Providers of free-to-play games often gain revenue by monetizing players’ playtime, for example, through in-game advertising and by selling premium modules of the game. One emerging strategy to sell the premium module, known as the virtual selling strategy, is to set the module price based on an amount of virtual currency that players can either spend on playtime to earn or use real currency to buy. In this paper, we examine how the virtual selling strategy leads to different market outcomes than the traditional real selling strategy where players can purchase the premium module using real currency only. We focus on the differences caused by one specific feature—players can pay for the module indirectly using their playtime in the virtual selling strategy.
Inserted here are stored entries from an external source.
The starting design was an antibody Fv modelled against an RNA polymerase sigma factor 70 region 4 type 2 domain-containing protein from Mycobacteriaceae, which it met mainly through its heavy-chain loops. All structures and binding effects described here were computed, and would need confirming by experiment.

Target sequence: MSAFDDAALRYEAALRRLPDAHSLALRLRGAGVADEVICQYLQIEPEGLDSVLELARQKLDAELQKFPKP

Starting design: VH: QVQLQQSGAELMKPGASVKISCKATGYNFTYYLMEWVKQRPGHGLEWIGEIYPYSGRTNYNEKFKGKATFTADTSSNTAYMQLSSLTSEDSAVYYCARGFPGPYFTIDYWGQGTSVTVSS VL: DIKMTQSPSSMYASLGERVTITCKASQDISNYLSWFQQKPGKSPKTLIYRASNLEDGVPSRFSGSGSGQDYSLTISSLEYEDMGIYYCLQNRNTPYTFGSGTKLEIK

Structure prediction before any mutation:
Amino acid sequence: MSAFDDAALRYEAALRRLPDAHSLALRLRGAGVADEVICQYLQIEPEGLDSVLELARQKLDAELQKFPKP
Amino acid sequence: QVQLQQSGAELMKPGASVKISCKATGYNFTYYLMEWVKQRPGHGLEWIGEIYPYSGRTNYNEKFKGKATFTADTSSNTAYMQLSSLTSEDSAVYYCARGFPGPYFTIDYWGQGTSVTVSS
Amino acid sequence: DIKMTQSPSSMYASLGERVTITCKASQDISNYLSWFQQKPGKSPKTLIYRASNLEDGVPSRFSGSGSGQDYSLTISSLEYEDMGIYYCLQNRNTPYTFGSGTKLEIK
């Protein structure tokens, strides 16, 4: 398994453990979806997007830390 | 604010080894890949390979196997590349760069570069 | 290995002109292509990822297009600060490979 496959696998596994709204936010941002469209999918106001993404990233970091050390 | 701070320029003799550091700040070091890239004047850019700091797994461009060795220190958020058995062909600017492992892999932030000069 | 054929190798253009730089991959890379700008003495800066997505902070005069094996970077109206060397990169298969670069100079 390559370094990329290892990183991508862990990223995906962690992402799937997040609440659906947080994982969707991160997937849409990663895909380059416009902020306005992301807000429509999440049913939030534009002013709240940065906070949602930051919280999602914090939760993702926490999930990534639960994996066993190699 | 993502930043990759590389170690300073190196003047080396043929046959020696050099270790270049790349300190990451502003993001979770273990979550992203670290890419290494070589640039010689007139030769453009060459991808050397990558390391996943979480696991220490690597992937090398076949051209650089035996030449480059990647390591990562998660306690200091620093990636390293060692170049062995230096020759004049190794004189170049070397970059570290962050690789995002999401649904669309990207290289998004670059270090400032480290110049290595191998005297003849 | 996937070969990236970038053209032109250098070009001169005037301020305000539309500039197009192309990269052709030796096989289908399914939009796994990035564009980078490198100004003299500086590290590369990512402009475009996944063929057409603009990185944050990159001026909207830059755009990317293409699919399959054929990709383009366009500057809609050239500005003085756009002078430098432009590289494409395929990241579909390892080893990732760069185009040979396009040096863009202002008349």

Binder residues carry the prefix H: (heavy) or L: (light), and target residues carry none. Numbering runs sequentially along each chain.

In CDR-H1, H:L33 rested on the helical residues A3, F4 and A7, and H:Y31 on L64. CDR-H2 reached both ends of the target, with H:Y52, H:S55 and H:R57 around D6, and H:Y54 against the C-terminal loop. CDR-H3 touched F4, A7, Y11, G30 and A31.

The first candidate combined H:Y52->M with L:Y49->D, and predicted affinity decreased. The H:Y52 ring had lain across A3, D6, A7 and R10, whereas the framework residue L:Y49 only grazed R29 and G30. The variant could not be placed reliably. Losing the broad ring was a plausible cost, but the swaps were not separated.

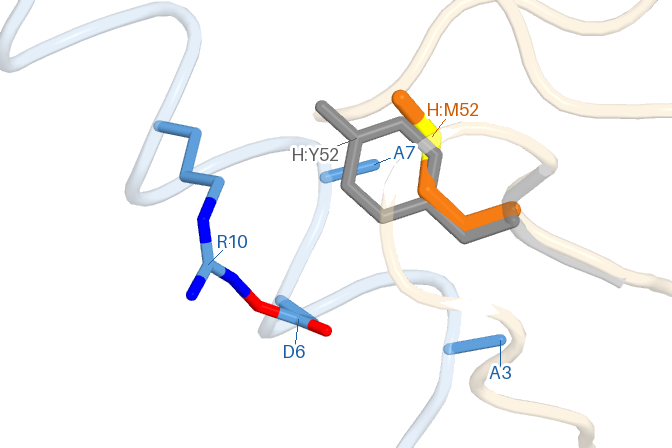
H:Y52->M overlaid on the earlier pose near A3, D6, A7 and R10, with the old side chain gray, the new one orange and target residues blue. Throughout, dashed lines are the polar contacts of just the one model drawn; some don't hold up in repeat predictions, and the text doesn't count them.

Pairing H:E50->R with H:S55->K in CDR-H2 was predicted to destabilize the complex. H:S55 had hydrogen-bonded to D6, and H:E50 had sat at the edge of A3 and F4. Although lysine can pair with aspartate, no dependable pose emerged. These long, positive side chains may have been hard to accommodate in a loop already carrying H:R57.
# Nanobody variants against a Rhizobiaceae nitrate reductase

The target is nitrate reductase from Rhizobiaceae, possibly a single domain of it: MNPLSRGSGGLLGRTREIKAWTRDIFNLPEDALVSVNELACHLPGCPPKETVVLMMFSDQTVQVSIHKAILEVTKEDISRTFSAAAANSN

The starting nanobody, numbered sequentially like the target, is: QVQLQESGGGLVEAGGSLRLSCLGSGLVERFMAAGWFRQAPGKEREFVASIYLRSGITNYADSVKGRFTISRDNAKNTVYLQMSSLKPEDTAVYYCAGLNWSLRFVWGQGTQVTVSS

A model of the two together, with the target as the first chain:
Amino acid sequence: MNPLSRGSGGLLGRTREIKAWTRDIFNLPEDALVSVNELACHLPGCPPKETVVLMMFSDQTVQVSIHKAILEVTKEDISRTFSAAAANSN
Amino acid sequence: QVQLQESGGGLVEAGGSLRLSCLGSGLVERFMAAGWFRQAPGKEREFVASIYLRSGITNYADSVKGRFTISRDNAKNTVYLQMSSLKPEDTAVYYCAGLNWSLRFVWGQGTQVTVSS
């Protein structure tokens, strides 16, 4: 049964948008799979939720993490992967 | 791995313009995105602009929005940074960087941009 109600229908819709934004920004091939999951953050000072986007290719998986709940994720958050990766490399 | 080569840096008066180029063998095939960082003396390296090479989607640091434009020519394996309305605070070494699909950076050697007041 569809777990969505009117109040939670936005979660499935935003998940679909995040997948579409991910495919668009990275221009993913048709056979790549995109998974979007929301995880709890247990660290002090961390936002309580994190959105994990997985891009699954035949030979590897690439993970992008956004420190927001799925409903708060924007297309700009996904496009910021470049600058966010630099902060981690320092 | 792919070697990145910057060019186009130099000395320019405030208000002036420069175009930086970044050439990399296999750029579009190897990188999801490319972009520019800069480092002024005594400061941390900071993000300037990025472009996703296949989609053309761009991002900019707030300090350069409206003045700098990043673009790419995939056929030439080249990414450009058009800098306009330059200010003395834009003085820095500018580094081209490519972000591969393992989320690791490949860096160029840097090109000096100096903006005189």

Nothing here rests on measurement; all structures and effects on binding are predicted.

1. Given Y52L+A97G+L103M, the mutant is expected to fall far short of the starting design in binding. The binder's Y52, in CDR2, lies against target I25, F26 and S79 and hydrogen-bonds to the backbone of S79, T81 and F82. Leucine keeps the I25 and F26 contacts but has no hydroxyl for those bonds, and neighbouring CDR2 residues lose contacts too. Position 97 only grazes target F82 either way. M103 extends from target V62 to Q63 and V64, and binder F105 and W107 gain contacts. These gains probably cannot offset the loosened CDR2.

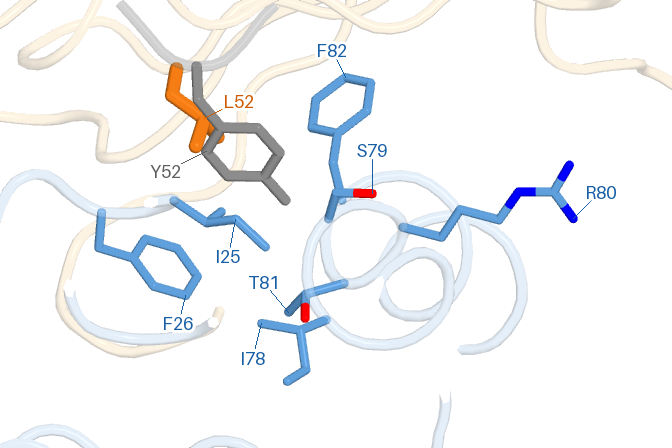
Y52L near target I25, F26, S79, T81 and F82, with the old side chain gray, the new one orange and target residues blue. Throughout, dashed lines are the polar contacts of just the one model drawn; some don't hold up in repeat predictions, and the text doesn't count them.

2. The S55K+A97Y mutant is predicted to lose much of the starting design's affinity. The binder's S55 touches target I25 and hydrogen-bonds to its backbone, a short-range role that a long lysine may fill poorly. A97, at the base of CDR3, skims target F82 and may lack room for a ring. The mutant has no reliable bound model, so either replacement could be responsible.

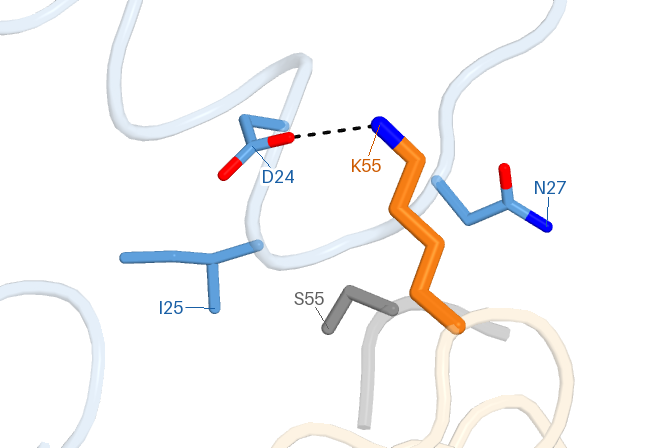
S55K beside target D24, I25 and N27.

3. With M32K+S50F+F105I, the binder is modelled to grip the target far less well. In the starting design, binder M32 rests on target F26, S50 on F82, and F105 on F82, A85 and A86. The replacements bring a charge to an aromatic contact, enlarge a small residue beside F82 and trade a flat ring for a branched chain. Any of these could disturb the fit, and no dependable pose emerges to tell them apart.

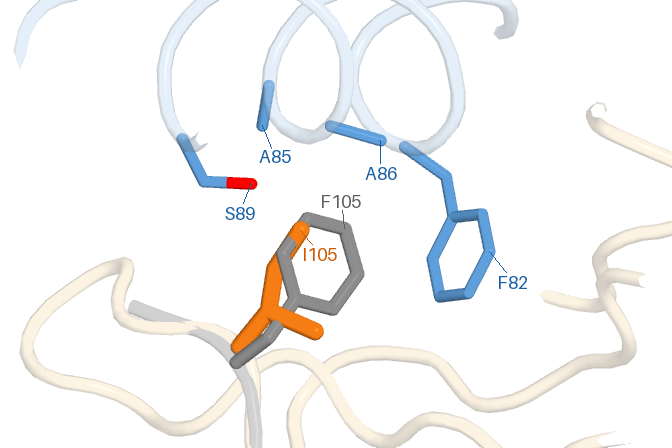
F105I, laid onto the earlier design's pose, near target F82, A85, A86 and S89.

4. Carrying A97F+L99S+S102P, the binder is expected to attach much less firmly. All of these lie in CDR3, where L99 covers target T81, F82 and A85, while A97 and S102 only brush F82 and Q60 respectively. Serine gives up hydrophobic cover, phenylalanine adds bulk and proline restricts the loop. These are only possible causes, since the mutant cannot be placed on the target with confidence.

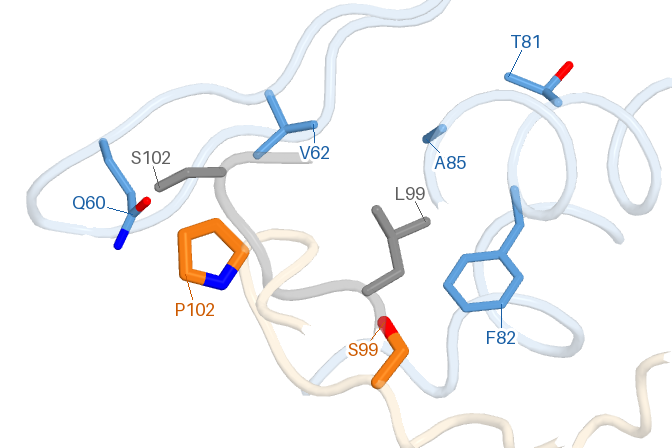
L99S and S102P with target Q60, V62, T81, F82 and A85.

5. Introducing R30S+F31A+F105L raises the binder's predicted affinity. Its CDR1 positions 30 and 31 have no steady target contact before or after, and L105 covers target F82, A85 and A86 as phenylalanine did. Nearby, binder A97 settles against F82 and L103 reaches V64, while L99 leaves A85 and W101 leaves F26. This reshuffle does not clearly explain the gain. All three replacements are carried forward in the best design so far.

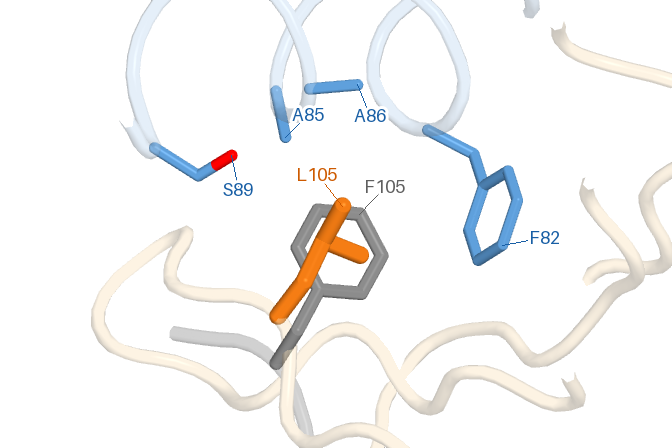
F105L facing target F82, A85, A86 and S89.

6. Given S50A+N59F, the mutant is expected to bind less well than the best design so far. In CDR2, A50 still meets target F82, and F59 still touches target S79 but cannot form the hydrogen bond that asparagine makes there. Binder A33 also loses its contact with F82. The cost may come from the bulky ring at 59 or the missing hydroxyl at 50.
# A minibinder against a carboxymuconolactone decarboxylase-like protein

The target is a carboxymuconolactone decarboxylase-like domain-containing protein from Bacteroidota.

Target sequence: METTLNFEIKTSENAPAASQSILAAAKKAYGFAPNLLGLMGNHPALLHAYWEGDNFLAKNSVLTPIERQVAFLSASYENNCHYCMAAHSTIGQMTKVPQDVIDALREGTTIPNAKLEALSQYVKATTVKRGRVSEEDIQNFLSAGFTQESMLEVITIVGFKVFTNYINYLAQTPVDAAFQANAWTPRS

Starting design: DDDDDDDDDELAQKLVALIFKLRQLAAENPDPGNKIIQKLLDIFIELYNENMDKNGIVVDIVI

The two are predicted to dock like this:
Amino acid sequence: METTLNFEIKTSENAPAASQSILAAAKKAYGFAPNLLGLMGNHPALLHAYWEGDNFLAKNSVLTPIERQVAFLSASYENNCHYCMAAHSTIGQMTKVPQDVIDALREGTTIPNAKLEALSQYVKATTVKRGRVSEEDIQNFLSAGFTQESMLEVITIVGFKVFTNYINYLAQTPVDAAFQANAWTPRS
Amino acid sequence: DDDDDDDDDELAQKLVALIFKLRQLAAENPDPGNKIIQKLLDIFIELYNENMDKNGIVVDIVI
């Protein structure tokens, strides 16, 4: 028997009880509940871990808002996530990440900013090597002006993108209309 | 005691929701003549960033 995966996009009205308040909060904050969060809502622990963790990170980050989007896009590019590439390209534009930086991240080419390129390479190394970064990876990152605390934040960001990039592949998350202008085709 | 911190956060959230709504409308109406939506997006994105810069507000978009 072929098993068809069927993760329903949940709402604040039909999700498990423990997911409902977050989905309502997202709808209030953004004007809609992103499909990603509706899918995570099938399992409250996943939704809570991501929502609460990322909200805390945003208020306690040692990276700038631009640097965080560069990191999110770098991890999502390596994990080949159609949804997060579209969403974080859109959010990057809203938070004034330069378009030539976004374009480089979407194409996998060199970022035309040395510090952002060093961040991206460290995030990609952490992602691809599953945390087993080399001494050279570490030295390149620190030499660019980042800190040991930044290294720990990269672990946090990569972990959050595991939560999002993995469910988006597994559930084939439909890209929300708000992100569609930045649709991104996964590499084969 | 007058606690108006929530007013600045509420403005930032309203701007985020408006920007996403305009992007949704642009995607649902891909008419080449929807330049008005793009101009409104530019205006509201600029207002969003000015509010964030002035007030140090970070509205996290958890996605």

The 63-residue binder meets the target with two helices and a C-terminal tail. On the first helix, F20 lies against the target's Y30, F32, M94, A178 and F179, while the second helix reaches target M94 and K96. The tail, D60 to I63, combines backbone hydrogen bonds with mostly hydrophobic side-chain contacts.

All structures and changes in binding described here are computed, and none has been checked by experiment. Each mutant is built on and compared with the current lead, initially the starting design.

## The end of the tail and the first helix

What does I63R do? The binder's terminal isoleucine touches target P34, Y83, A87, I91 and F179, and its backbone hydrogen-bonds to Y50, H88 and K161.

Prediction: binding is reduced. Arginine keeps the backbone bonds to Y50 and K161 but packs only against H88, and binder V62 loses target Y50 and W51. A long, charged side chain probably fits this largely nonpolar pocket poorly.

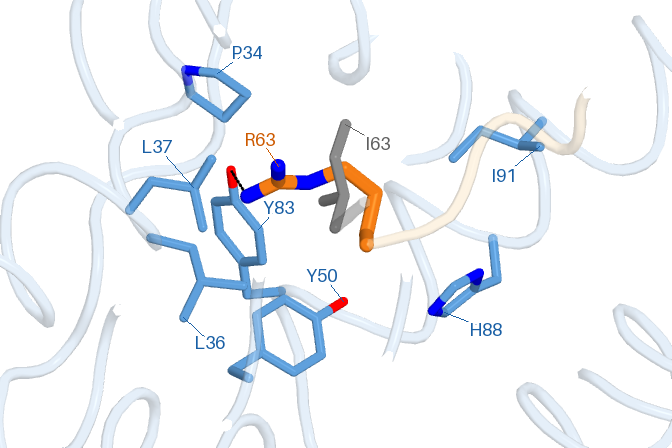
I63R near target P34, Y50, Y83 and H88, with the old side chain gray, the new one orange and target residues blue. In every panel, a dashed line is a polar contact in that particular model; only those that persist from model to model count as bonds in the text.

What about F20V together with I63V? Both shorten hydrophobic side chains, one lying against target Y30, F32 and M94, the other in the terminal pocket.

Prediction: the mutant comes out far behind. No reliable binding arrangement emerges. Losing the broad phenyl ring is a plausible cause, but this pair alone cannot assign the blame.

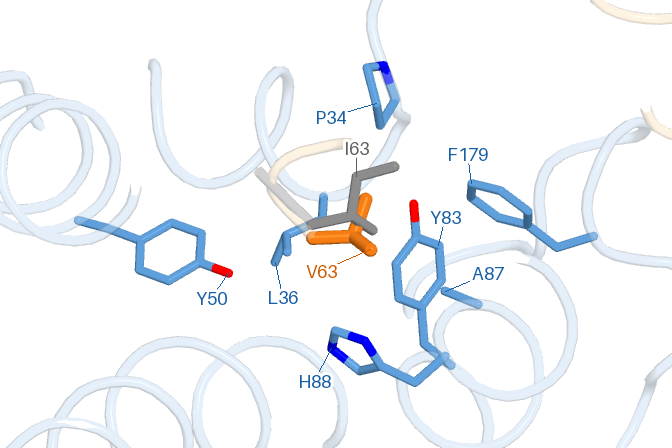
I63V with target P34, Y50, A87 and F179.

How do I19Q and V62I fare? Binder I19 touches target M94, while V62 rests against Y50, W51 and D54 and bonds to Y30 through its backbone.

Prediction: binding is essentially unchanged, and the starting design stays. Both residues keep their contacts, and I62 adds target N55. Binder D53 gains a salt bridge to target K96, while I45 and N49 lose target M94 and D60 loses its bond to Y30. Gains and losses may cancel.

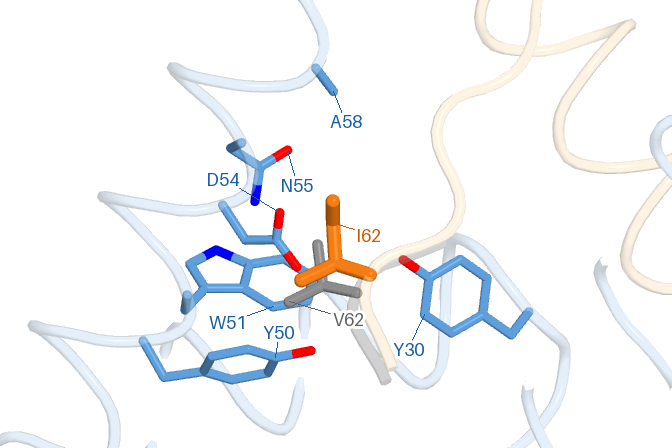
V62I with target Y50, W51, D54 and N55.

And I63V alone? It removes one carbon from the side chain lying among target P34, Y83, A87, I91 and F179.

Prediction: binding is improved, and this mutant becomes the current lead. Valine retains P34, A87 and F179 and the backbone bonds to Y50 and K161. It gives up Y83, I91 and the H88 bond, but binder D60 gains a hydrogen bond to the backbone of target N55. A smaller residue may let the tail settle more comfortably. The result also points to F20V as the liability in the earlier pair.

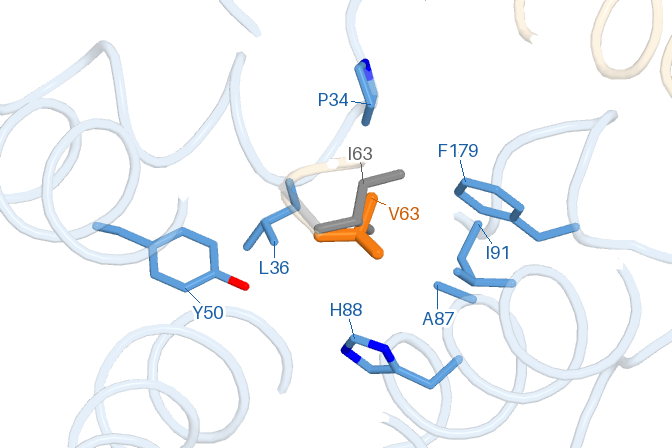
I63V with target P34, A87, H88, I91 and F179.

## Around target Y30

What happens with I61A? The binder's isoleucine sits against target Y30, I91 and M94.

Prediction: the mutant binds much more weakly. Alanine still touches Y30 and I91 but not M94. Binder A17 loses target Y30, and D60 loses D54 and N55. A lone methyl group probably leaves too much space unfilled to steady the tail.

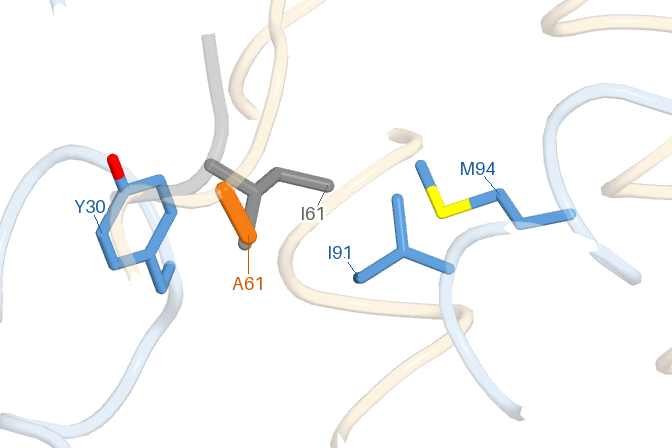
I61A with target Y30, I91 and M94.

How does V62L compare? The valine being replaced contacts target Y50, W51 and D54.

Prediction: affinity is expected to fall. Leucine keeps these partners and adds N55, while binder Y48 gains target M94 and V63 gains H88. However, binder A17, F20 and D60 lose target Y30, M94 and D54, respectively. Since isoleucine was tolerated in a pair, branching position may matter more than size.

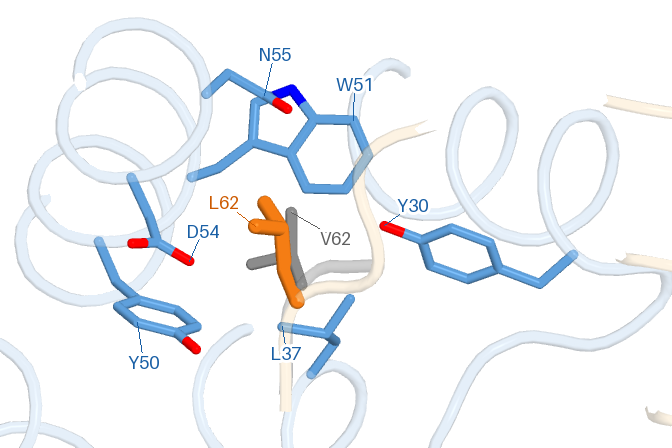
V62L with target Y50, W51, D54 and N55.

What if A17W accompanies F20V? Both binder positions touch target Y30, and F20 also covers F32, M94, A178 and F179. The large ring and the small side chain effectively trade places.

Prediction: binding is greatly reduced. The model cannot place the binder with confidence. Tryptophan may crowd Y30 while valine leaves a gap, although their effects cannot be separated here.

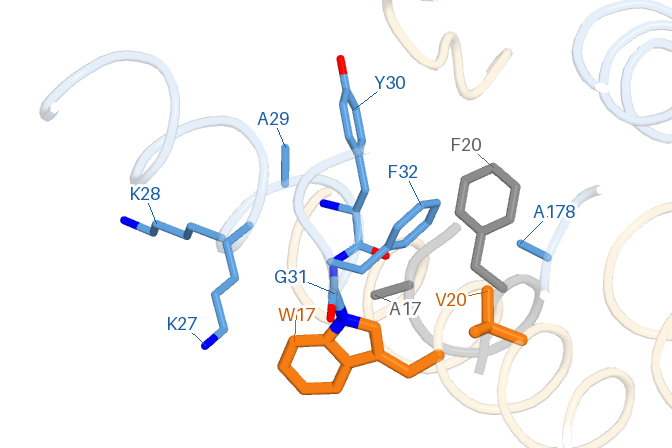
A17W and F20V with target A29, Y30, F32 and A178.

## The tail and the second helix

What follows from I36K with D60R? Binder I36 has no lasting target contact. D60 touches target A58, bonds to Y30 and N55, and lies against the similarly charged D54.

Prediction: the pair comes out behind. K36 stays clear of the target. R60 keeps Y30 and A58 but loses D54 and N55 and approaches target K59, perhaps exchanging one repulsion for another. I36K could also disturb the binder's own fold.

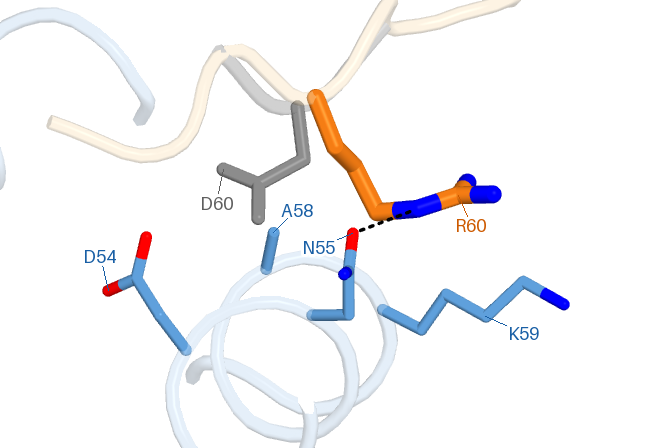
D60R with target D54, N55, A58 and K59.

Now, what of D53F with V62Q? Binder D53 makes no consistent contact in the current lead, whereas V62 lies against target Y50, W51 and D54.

We show that when the provider’s efficiency of monetizing players’ playtime, that is, the time revenue rate, is above a threshold, the virtual selling strategy will benefit the provider and hurt the overall consumer surplus compared with the real selling strategy, even though players in the virtual selling strategy have one additional way, that is, using their playtime, to pay for the module. We identify an undocumented overcompensation effect that causes the profit augmentation and the surplus reduction. The overcompensation effect also results in a U-shaped relationship between the equilibrium module price and the time revenue rate in the virtual selling strategy when the module only provides a small number of new gaming stages. It contradicts the traditional result from the real selling strategy that the provider shall reduce the module price when she becomes more efficient in monetizing players’ playtime.